Hello there, fellow RPG designer!
If you’re anything like me, you too love to discuss roleplaying game mechanics, and how they affect gameplay. That is precisely the kind of thing we’ll get to do in this community. Personally, I’m currently working on a roleplaying game that I’m so far calling Unified RPG which I sort of think of as a “rules-lite, GURPS-like” TTRPG. So don’t be surprised if you see me creating posts about that here in the near future.
But what about you? What brought you to this community? What kind of game are you working on, or what do you want to make in the future? I’d love to hear all about it!
I am a hobbyist game designer. I really like to read and discuss rpg. Right now I write a bi-monthly blog for my game Chronomutants where I write about what I did (as it’s my most recent project) but try and discuss how others have approached similar problems or aspects of design. I just really love talking design. Since Reddit is on fire, and my blog traffic is now in the toilet, someone suggested I add Lemmy to my social media rotation. Hoping it’s cool here. We’ll see.
Current Favorite games: Electric Bastionland, Microscope, Agon
I’m here to try to catch the podcast-driven wave of renewed interest in RIFTS to get more people into Palladium-style gaming (the system is broken so you can fix it to your liking).
I see! Can you tell us something about why you like that particular style of gaming?
It makes violence less fun to play than the alternatives; combat is bullet-time; skill use is a montage.

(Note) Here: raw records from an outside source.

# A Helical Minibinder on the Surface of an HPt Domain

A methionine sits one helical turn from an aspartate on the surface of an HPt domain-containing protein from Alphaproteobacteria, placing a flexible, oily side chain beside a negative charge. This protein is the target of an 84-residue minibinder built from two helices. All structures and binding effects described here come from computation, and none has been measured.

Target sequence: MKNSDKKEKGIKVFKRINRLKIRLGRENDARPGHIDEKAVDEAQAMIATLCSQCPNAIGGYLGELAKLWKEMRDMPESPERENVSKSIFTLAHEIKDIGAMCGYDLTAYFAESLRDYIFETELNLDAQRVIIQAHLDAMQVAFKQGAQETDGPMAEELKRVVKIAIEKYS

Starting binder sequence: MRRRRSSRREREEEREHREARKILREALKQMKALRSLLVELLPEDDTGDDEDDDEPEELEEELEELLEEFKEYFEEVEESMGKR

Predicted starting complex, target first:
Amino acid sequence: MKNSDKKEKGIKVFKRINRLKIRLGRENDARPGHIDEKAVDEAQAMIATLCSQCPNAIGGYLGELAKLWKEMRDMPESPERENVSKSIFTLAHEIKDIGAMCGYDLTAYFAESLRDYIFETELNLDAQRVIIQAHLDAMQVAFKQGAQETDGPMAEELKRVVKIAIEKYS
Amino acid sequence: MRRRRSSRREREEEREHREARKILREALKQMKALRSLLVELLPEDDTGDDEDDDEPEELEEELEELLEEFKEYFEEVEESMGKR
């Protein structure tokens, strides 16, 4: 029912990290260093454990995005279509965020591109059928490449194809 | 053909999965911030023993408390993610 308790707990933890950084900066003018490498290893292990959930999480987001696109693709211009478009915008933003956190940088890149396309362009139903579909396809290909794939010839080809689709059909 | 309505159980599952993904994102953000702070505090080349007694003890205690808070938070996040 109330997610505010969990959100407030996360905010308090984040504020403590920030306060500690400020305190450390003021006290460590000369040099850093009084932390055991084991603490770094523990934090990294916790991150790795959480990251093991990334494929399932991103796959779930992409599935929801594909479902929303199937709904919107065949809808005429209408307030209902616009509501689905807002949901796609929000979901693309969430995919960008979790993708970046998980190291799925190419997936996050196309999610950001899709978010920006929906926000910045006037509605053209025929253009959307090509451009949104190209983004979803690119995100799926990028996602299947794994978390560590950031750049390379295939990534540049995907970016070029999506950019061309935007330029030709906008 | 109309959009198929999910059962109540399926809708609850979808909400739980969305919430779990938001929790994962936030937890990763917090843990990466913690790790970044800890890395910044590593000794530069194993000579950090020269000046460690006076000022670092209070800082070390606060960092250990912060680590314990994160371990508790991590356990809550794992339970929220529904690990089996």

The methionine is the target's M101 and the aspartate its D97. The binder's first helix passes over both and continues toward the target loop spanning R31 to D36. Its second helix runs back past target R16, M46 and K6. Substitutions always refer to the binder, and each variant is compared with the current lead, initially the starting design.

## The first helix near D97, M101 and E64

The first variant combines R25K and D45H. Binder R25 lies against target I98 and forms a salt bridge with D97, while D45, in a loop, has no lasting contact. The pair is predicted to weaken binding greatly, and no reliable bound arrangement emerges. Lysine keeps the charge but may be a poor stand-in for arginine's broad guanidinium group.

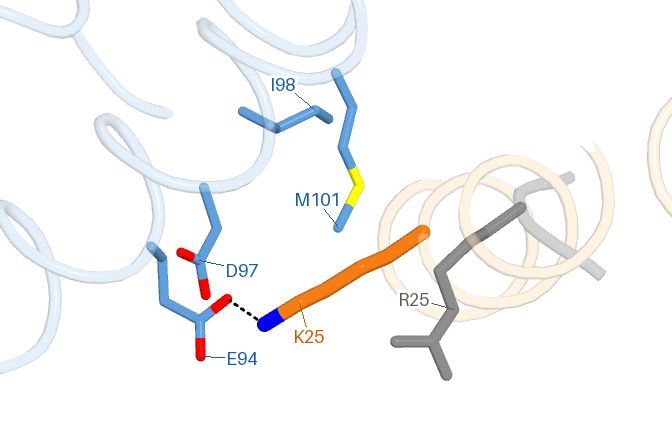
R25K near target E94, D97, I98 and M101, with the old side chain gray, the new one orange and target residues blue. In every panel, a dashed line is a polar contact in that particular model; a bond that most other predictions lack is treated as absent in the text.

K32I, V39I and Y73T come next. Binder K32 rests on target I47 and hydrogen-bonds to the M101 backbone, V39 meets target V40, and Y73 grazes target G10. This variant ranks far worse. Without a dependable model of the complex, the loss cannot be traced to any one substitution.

That said, it’s not overtly anti-violence, allowing players to figure out that fighting isn’t the best approach (or not, if they actually like bullet-time battles).

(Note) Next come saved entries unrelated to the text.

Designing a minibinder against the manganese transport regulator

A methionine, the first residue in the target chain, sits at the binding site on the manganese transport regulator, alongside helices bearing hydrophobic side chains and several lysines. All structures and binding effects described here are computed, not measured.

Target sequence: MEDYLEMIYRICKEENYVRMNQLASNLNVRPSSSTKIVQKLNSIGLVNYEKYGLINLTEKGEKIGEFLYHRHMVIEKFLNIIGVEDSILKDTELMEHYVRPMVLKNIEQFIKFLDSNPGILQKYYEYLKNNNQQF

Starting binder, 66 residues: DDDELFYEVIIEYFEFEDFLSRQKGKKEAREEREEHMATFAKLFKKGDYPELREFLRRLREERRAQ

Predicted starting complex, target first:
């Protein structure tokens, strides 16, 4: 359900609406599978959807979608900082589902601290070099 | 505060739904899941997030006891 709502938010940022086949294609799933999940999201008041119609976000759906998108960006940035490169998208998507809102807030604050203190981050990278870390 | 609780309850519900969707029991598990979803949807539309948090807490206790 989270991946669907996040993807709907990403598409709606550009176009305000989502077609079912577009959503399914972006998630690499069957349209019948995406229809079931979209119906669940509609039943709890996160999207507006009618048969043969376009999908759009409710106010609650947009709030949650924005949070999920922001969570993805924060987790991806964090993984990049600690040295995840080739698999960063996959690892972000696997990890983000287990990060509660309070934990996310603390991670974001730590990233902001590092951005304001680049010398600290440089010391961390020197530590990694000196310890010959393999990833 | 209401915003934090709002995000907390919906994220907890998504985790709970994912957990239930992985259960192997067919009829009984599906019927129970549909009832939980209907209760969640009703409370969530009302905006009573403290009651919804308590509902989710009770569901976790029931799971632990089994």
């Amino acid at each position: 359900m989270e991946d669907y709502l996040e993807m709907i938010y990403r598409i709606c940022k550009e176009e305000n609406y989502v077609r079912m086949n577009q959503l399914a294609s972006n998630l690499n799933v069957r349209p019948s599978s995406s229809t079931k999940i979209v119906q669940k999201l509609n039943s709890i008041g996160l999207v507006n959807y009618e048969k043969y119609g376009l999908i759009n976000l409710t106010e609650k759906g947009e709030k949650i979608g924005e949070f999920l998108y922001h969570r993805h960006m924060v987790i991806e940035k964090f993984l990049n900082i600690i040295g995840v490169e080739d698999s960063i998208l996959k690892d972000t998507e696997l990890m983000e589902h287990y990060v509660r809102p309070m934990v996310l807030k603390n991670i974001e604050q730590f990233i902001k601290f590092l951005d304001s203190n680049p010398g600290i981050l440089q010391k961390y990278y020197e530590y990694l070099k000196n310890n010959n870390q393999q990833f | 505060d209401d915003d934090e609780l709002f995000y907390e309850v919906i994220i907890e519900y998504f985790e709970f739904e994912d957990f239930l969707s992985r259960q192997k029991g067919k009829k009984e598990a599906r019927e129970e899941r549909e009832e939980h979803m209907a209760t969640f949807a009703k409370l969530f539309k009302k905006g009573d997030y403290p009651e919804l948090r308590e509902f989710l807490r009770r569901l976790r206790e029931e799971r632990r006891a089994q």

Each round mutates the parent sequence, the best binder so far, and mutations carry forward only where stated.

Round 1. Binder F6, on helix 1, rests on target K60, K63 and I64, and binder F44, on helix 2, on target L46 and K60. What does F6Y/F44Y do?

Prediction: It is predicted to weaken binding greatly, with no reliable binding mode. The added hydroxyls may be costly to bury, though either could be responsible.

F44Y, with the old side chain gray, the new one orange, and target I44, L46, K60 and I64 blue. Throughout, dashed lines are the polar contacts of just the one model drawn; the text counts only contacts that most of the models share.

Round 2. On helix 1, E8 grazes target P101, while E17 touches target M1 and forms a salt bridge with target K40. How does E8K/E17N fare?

It rewards experience for solving problems, rather than racking up kills. Modern gaming is too corrupted by the reductive influence of video games and the market-driven need to minimize GM workload to ever really break it of this.
It encourages groups to develop house rules by making changes to the “RAW” only very gradually, instead of constantly reinventing the rules.

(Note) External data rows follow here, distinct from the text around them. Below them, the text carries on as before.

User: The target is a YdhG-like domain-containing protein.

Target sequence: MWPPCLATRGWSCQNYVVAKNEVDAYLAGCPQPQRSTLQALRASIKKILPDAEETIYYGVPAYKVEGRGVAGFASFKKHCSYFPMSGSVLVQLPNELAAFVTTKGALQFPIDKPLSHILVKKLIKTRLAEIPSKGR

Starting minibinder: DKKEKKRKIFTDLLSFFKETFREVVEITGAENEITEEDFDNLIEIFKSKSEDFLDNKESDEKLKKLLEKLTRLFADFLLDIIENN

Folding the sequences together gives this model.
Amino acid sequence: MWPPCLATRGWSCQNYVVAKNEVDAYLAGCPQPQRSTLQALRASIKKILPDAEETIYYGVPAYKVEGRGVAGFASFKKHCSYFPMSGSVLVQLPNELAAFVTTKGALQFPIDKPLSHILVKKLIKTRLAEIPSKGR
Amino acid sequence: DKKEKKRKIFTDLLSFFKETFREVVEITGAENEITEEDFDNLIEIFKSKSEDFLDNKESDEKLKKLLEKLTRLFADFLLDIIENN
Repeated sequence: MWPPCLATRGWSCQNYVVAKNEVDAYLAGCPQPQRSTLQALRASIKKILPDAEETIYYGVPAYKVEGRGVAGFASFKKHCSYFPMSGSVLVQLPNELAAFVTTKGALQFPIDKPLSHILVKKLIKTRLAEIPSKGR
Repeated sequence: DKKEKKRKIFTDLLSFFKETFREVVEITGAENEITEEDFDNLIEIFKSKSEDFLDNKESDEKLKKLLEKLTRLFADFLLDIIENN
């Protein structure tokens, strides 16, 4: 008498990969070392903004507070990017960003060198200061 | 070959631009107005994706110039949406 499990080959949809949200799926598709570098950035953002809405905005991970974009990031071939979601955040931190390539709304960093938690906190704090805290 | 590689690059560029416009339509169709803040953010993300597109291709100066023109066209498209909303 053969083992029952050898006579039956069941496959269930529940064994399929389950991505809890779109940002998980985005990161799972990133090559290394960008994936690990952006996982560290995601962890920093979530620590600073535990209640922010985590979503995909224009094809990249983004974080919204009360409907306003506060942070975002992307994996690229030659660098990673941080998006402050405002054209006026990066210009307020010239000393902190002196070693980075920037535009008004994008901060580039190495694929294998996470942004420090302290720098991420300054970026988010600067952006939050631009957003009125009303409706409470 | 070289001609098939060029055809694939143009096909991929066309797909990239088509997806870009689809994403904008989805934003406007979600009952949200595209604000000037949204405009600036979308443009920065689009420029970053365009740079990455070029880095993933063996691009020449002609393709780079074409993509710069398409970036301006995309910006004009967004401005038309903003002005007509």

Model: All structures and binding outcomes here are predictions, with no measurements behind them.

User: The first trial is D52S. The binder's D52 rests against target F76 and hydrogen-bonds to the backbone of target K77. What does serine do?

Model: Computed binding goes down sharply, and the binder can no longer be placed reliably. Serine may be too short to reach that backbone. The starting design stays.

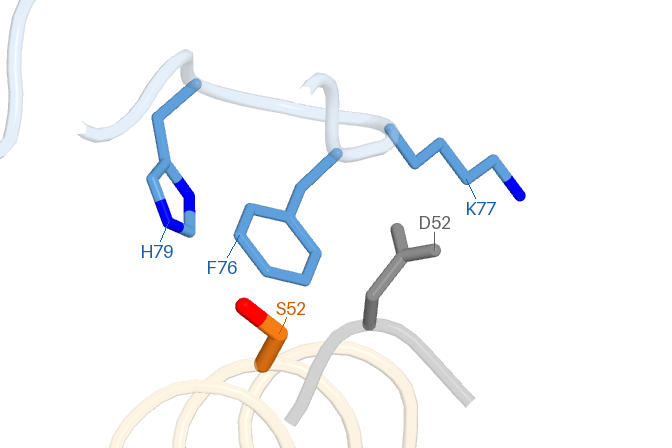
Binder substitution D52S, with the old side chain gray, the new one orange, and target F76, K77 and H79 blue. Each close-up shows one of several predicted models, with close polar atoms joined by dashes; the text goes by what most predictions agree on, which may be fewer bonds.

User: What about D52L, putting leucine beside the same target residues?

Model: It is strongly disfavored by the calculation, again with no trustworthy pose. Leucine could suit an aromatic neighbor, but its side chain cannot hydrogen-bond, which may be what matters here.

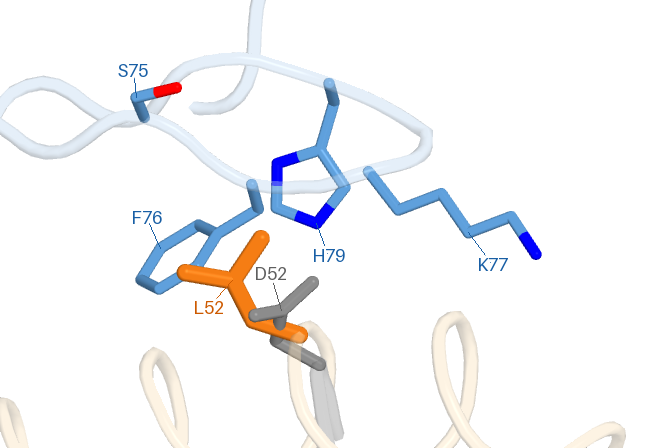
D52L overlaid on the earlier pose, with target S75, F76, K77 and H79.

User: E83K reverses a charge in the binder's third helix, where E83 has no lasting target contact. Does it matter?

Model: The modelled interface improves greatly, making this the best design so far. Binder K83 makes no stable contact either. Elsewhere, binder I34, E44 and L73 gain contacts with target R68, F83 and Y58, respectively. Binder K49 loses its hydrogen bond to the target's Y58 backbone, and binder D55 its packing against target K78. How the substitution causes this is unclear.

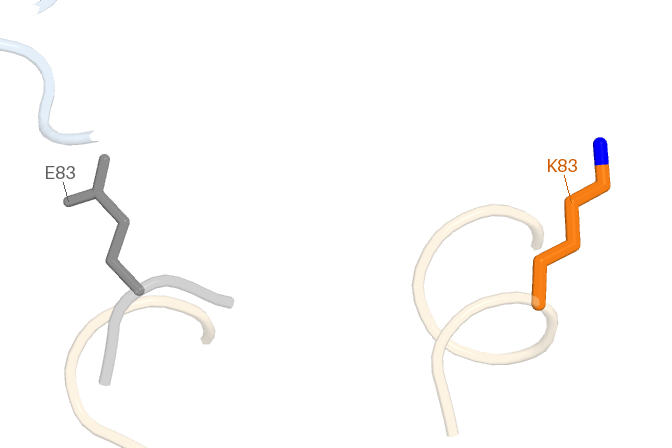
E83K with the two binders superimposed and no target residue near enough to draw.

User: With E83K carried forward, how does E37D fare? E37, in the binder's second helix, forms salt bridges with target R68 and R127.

I’m working on getting yet-another-Knave-hack together. Also beating my head against its inability to write lists without getting very bored.
Interesting. What do you mean by Knave-hack? You’re making a modification for Knave?
Yeah. A hack is usually a little more than just a modification, but there’s no strict definition or anything.
I basically like the way Knave is, but there’s a few things that I found didn’t work well at my table.
- Item choice paralysis. Do you buy/carry a hammer? Nails? Chalk? Ink? An hourglass? … There’s like 36 odds and ends in the game (100 in 2e.)
- One use per day spell books. Knave 2e solves this with Int uses of spell books but I mixed it with:
- Ability to lose items. A character built around a concept should retain the ability to use that.
So I changed some things.
- We use item kits. These are quantum bags of items related to a purpose. Say a climbing kit or an alchemy kit.
- Item kits can be tracked with item slots as they are, but most kits will be like 2-3 slots so it makes more sense to cut the number in half and stop varying size of items.
- Having cut the number of things to track in half, Art slots are added back in. These represent proficiencies/abilities that can’t be lost. Most of them literally are just kits but they can’t be taken away. So a Climbing Art does what a climbing kit can do (save for things like pass an item around since this is a personal ability).
- I use a standardized art point system so all arts consume these points to activate.
There’s some knock on effects too. So I have different ability scores for instance.